[Assignment]: One number is the full answer: how many lines in the records contain the word "enzyme"?

(Items from a dataset)
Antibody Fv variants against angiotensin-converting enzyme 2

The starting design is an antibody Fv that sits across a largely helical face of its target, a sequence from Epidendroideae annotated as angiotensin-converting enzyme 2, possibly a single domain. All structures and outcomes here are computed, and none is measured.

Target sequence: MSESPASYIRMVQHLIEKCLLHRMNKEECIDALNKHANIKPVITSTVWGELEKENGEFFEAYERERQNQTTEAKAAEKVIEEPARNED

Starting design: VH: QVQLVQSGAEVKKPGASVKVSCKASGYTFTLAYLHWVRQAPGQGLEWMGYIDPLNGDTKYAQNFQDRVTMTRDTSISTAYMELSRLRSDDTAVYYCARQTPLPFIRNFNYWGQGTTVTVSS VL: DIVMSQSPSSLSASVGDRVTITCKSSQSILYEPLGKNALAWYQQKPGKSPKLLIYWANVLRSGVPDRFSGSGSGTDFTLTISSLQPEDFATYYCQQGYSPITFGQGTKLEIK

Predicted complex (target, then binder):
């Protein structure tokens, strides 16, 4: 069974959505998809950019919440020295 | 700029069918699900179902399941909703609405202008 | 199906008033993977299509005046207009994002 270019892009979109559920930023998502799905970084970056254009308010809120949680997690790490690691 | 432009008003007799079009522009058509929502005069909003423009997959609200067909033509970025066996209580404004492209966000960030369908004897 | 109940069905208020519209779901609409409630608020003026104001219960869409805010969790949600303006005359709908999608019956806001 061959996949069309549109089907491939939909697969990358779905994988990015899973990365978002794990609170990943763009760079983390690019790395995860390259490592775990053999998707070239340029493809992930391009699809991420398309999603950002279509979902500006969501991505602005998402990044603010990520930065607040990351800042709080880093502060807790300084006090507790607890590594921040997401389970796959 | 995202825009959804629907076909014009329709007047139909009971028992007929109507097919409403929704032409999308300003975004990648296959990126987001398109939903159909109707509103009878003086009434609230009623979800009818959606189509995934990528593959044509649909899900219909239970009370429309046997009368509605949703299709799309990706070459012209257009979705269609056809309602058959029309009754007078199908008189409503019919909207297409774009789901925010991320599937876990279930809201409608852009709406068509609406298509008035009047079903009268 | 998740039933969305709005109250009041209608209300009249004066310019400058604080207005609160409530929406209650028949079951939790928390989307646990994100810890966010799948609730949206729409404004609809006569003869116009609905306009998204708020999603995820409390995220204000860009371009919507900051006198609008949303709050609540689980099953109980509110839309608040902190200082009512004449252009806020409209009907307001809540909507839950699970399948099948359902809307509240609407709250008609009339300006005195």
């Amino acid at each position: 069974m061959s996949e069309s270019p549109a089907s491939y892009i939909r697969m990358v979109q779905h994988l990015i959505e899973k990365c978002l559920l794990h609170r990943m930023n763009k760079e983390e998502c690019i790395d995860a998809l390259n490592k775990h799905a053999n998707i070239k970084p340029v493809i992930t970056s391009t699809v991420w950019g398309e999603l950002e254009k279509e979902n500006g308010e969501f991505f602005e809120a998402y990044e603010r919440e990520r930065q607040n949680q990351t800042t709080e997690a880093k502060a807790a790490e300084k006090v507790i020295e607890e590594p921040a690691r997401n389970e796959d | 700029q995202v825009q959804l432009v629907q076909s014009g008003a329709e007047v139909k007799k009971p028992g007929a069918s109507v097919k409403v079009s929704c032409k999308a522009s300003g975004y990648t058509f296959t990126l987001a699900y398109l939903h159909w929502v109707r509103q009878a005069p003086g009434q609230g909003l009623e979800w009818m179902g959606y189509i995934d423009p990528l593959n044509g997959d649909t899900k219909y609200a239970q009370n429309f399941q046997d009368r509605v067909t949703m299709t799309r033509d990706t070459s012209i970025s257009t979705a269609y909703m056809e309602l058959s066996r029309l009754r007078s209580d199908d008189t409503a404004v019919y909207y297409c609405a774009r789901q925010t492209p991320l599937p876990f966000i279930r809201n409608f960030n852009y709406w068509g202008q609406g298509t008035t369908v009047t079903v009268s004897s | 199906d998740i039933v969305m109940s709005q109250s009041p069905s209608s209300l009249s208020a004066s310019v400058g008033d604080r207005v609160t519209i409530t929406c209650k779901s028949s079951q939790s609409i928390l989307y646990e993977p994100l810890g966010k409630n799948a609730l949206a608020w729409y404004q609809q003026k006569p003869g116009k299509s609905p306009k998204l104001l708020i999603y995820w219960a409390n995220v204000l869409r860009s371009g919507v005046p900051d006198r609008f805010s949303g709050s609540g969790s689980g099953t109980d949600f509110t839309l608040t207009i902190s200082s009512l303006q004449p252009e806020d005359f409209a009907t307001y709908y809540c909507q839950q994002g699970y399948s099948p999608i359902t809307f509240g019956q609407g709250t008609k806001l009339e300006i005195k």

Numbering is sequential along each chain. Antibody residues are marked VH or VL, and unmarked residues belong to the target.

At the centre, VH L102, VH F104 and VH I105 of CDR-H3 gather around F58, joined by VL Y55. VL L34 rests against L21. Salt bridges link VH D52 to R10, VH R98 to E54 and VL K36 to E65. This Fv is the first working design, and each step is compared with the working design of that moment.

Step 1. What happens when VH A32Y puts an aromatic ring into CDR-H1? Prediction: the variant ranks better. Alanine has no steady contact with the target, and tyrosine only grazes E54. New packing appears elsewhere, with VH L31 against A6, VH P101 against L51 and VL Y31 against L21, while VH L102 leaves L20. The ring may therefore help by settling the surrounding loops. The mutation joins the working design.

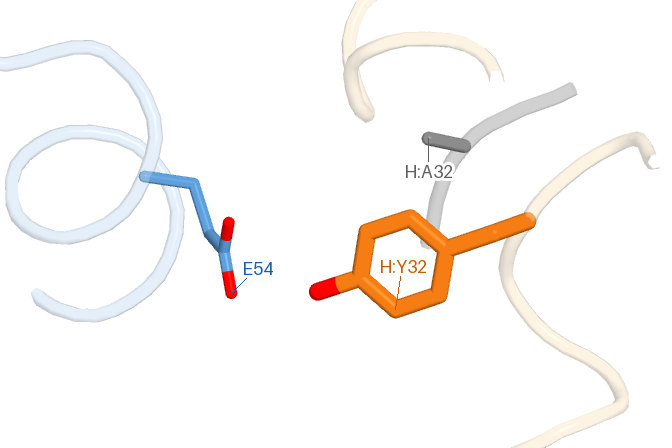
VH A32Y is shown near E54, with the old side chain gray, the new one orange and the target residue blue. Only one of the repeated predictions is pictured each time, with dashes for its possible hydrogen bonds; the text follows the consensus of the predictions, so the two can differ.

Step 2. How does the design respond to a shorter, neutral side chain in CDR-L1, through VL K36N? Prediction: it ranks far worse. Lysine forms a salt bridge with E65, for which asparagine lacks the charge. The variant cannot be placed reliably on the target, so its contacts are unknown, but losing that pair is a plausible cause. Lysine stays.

[Response to this task]: 2